Suppose $(Y,\tau')$ is Hausdorff and a function $f : (X,\tau)\to (Y,\tau')$ Suppose $(Y,\tau')$ is Hausdorff and a function $f:(X,\tau)\to (Y,\tau')$ is a bijection such that $f^{-1}$ is continuous.
Can you show that $(X, \tau)$ is Hausdorff?
 A: Recall that:


*

*$f$ is continuous if $f^{-1}(U)\in\tau$ for all $U\in\tau'$; 

*and that $(X,\tau)$ is Hausdorff if and only if for every $a,b\in X$ there are $U,V\in\tau$ such that $a\in U, b\in V$ and $U\cap V=\varnothing$.


Hint:
Now, take $a,b\in X$. Since $f$ is a bijection $f(a)\neq f(b)$. In $Y$ find two disjoint open sets one which contains $f(a)$ and the other containing $f(b)$, and show that their preimage have to be disjoint, and open by continuity.

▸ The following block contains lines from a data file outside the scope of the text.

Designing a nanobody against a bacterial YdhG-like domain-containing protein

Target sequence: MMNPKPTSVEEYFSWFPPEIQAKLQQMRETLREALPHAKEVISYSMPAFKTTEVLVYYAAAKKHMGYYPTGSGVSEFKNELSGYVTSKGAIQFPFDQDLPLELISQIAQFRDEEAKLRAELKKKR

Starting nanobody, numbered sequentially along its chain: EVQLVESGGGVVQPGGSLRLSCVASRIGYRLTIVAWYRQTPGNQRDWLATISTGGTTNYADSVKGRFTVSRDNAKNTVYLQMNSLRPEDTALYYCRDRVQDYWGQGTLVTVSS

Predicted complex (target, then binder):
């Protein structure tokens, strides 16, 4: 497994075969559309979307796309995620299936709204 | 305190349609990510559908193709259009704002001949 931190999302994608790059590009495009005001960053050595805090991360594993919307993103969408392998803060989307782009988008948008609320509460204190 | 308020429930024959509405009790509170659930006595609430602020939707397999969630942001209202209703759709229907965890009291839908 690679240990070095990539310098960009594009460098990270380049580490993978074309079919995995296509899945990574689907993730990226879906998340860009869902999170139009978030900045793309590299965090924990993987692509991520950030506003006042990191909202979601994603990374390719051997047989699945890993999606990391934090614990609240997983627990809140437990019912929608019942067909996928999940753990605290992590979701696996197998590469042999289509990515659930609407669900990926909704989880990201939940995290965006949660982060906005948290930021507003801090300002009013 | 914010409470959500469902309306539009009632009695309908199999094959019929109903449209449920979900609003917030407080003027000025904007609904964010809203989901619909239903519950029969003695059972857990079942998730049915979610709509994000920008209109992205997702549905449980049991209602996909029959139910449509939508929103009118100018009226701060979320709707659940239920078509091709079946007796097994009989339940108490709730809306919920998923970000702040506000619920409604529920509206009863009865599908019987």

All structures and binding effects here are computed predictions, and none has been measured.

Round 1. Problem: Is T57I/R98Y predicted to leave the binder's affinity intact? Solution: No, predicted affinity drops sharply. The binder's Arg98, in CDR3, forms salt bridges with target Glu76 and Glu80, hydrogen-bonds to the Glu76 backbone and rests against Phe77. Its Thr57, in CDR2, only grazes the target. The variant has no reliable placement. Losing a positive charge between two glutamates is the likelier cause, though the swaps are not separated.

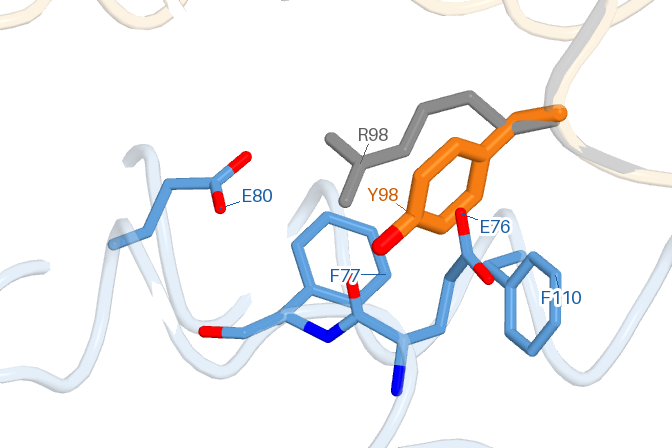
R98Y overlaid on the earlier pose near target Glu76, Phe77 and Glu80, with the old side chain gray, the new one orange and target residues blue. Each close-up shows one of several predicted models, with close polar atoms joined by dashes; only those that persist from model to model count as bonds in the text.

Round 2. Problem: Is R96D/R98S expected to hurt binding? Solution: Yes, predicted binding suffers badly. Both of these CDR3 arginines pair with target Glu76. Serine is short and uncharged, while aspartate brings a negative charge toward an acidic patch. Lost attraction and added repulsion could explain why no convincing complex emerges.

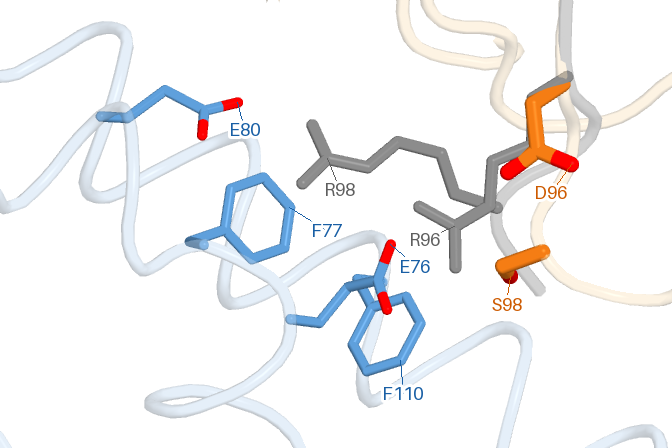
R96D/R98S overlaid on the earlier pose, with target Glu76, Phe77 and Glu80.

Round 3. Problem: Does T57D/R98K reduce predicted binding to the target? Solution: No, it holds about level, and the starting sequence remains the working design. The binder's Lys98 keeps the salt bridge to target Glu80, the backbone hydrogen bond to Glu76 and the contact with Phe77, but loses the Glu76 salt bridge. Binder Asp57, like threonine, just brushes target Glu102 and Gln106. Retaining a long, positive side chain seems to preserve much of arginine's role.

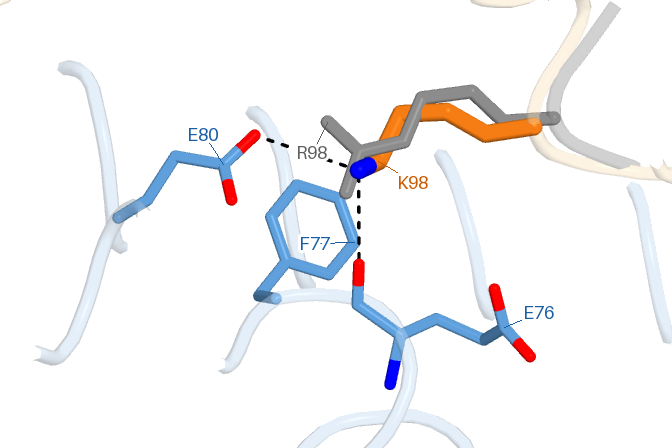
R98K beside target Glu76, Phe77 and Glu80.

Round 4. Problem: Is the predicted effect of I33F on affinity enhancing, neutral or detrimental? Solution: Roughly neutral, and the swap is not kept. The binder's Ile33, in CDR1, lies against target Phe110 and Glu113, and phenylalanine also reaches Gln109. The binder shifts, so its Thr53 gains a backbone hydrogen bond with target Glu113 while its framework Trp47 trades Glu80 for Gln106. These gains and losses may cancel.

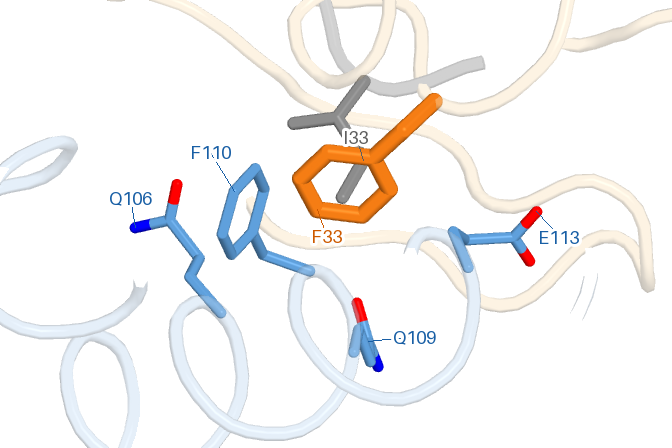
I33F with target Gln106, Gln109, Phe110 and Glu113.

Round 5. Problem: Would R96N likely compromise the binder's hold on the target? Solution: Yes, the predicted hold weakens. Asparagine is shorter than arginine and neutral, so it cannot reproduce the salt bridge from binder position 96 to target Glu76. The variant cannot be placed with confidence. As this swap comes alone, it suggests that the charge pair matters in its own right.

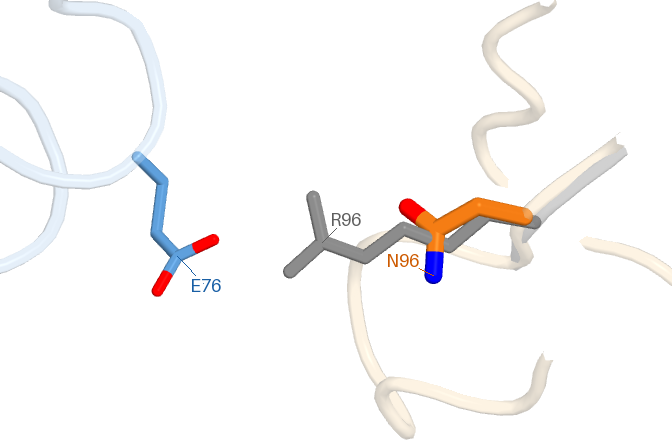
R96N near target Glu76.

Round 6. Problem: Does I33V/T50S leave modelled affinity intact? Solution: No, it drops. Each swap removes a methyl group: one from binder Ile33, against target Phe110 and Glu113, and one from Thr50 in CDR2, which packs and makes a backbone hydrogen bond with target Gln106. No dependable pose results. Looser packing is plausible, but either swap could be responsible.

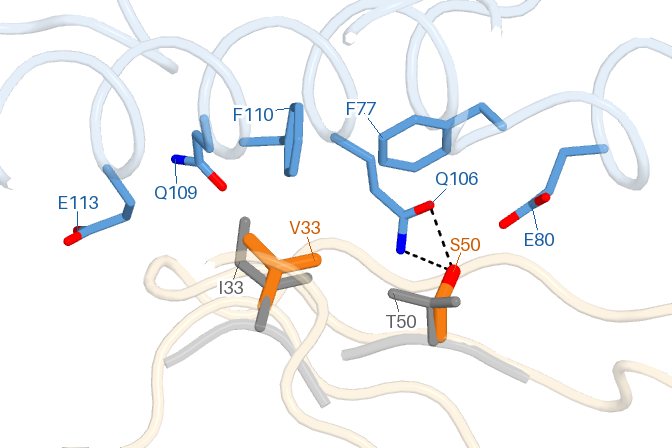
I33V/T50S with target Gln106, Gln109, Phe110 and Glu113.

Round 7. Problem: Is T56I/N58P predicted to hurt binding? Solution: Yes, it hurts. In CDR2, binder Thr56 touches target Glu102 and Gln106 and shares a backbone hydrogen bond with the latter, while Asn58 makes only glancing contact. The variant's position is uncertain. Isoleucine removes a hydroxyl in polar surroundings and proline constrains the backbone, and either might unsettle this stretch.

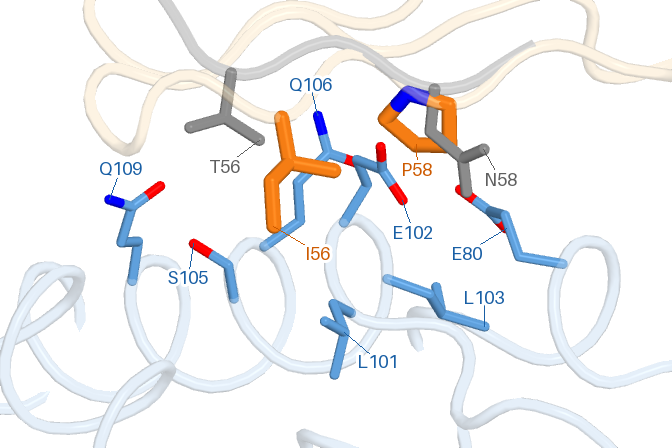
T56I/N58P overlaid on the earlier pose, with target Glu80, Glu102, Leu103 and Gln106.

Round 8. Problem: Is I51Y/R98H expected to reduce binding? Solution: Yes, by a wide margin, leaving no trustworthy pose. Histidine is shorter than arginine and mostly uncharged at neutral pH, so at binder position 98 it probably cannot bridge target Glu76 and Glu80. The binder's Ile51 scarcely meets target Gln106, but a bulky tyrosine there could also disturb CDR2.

As stated with $f^{-1}$ continuous rather than $f$ continuous this is false.
Consider $X=Y=\mathbb N$, $\tau=\{\varnothing, X\}$ and $\tau'=\mathcal P(X)$, and take $f(x)=x$ the identity function. Certainly $f$ is a bijection, and certainly $f^{-1}$ is continuous, because there are only two open sets in $\tau$ and both are open in $\tau'$. 
However $(X,\tau)$ is as far from Hausdorff as possible, and $(Y,\tau)$ is as Hausdorff as it gets.
A: Corrected: Let’s see what happens if you follow your nose and use the definitions. To show that $\langle X,\tau\rangle$ is Hausdorff, you need to show that if $p,q\in X$ and $p\ne q$, then there are disjoint sets $U_p,U_q\in\tau$ such that $p\in U_p$ and $q\in U_q$. The only possible source of information about $X$ is $Y$, so look at $f(p)$ and $f(q)$; $f$ is a bijection, so $f(p)\ne f(q)$, and $\langle Y,\tau'\rangle$ is Hausdorff, so there are disjoint $V_p,V_q\in\tau'$ such that $f(p)\in V_p$ and $f(q)\in V_q$. Now you’d like to use $V_p$ and $V_q$ to get $U_p$ and $U_q$. Unfortunately, the only obvious way to try to do this is to set $U_p=f^{-1}[V_p]$ and $U_q=f^{-1}[V_q]$, and it doesn’t work: we know that $f^{-1}$ is continuous, but we have no reason to think that it is an open map, meaning one that takes open sets to open sets.
Of course it’s conceivable that the result is true even though the obvious, natural approach doesn’t work, but in fact it’s easy to come up with counterexamples. The simplest one that I can think of is to let $X=Y=\{0,1\}$, $\tau=\{\varnothing,X\}$, and $\tau'=\{\varnothing,\{0\},\{1\},X\}$, and to let $f$ be the identity map: $f(0)=0$ and $f(1)=1$. You can easily check that all of the hypotheses are satisfied, but that $\langle X,\tau\rangle$ is definitely not Hausdorff.
If you replace the condition that $f^{-1}$ is continuous with the condition that $f$ is continuous, or with the equivalent condition that $f^{-1}$ is open, the result is true. (Note that these conditions are equivalent only under the assumption that $f$ is a bijection, not in general.)